• [Task to complete] Copy the lines of the entries exactly, from the opening one to the one holding "The predicted pose", and leave out everything after.

• [Exercise inputs]
++++++++

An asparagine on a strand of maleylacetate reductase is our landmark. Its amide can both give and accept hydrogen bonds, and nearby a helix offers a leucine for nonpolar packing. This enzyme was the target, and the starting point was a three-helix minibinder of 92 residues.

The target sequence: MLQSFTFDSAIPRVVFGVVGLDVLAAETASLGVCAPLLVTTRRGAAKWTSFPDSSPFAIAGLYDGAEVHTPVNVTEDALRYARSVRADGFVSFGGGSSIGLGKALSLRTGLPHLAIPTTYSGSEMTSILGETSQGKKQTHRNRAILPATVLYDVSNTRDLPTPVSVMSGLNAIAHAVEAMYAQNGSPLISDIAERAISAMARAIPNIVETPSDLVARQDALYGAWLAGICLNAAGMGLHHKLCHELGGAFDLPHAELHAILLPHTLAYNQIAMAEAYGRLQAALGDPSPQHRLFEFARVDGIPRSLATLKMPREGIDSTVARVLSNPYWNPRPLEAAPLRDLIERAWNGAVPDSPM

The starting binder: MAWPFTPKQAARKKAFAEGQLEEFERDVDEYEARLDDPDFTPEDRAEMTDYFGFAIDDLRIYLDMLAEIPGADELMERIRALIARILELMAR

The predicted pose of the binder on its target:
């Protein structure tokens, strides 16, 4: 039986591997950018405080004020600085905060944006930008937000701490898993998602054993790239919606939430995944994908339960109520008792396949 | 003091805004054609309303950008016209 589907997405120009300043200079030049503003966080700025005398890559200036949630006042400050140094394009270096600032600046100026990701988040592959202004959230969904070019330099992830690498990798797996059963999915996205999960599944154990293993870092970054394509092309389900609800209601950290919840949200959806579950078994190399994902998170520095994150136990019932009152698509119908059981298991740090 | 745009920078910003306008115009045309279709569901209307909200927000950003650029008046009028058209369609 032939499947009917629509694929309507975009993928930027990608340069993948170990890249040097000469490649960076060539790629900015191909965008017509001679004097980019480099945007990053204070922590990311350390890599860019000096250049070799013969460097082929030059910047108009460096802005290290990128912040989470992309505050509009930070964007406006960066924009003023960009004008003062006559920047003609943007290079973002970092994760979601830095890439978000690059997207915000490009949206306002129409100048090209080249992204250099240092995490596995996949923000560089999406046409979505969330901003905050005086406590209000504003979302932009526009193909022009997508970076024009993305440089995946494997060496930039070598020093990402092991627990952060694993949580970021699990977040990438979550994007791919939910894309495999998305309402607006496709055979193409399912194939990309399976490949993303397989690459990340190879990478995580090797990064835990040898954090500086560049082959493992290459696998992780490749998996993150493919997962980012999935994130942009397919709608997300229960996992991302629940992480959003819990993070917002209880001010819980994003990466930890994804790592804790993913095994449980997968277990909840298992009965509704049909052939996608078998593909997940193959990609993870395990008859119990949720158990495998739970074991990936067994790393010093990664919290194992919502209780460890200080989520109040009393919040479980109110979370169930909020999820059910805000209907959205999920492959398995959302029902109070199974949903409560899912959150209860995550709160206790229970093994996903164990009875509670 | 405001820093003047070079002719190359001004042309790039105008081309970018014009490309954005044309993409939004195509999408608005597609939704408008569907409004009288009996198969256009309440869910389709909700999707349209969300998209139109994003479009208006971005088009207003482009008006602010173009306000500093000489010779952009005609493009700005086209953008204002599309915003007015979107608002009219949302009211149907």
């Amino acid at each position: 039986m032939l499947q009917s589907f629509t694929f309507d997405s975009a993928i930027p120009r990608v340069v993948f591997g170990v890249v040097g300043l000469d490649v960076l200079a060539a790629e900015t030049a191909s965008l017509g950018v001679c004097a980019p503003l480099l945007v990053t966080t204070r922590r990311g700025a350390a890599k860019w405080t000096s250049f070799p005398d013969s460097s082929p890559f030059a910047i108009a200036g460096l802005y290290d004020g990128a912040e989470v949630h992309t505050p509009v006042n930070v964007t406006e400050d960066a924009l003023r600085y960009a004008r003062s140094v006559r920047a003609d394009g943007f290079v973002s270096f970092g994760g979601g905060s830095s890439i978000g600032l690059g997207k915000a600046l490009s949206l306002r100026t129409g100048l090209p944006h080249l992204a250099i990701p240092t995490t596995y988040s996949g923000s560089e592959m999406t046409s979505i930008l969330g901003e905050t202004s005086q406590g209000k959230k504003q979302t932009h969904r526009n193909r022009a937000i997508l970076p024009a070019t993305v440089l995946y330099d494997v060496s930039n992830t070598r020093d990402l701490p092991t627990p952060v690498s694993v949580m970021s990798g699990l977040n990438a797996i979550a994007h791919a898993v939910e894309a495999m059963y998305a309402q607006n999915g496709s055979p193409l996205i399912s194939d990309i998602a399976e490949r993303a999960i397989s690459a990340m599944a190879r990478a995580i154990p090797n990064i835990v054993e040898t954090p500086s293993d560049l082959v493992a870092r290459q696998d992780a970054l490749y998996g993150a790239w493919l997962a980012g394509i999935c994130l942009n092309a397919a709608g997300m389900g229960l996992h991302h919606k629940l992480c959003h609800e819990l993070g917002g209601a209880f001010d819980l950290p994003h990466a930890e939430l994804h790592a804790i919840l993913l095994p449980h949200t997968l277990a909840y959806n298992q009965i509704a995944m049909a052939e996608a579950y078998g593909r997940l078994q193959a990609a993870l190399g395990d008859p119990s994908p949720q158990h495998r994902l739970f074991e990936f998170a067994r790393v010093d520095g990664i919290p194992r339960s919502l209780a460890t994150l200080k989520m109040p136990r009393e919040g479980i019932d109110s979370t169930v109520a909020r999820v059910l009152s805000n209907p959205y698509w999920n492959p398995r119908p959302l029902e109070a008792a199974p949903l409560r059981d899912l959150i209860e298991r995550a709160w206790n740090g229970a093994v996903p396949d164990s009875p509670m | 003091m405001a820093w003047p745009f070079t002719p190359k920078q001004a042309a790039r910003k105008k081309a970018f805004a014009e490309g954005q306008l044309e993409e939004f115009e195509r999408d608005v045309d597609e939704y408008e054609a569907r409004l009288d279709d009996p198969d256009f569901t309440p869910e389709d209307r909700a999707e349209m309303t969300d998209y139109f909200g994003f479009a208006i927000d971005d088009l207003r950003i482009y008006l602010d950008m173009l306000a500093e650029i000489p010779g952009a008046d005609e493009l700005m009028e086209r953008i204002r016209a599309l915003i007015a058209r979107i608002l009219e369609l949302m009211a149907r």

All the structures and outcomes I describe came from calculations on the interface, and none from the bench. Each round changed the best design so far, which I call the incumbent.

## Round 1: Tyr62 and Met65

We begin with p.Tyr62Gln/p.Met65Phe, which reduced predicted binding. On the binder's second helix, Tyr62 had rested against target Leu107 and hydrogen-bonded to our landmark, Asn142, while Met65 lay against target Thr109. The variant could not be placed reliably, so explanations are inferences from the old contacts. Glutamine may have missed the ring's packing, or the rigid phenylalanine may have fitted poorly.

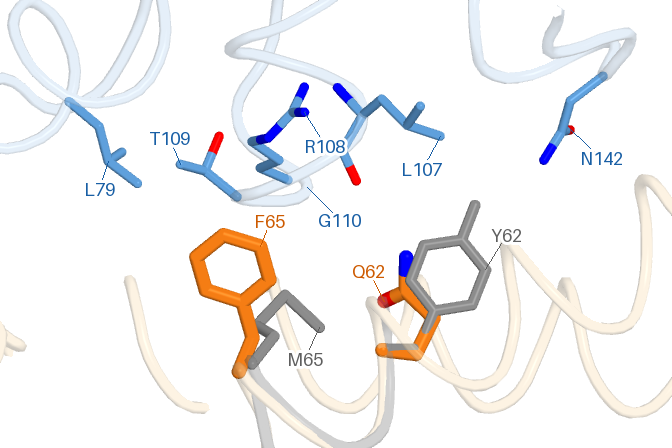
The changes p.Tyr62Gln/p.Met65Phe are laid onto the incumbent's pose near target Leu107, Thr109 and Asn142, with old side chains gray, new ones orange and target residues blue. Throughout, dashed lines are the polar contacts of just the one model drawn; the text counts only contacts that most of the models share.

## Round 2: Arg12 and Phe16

++++++++

• [Solution to this problem]
An asparagine on a strand of maleylacetate reductase is our landmark. Its amide can both give and accept hydrogen bonds, and nearby a helix offers a leucine for nonpolar packing. This enzyme was the target, and the starting point was a three-helix minibinder of 92 residues.

The target sequence: MLQSFTFDSAIPRVVFGVVGLDVLAAETASLGVCAPLLVTTRRGAAKWTSFPDSSPFAIAGLYDGAEVHTPVNVTEDALRYARSVRADGFVSFGGGSSIGLGKALSLRTGLPHLAIPTTYSGSEMTSILGETSQGKKQTHRNRAILPATVLYDVSNTRDLPTPVSVMSGLNAIAHAVEAMYAQNGSPLISDIAERAISAMARAIPNIVETPSDLVARQDALYGAWLAGICLNAAGMGLHHKLCHELGGAFDLPHAELHAILLPHTLAYNQIAMAEAYGRLQAALGDPSPQHRLFEFARVDGIPRSLATLKMPREGIDSTVARVLSNPYWNPRPLEAAPLRDLIERAWNGAVPDSPM

The starting binder: MAWPFTPKQAARKKAFAEGQLEEFERDVDEYEARLDDPDFTPEDRAEMTDYFGFAIDDLRIYLDMLAEIPGADELMERIRALIARILELMAR

The predicted pose of the binder on its target:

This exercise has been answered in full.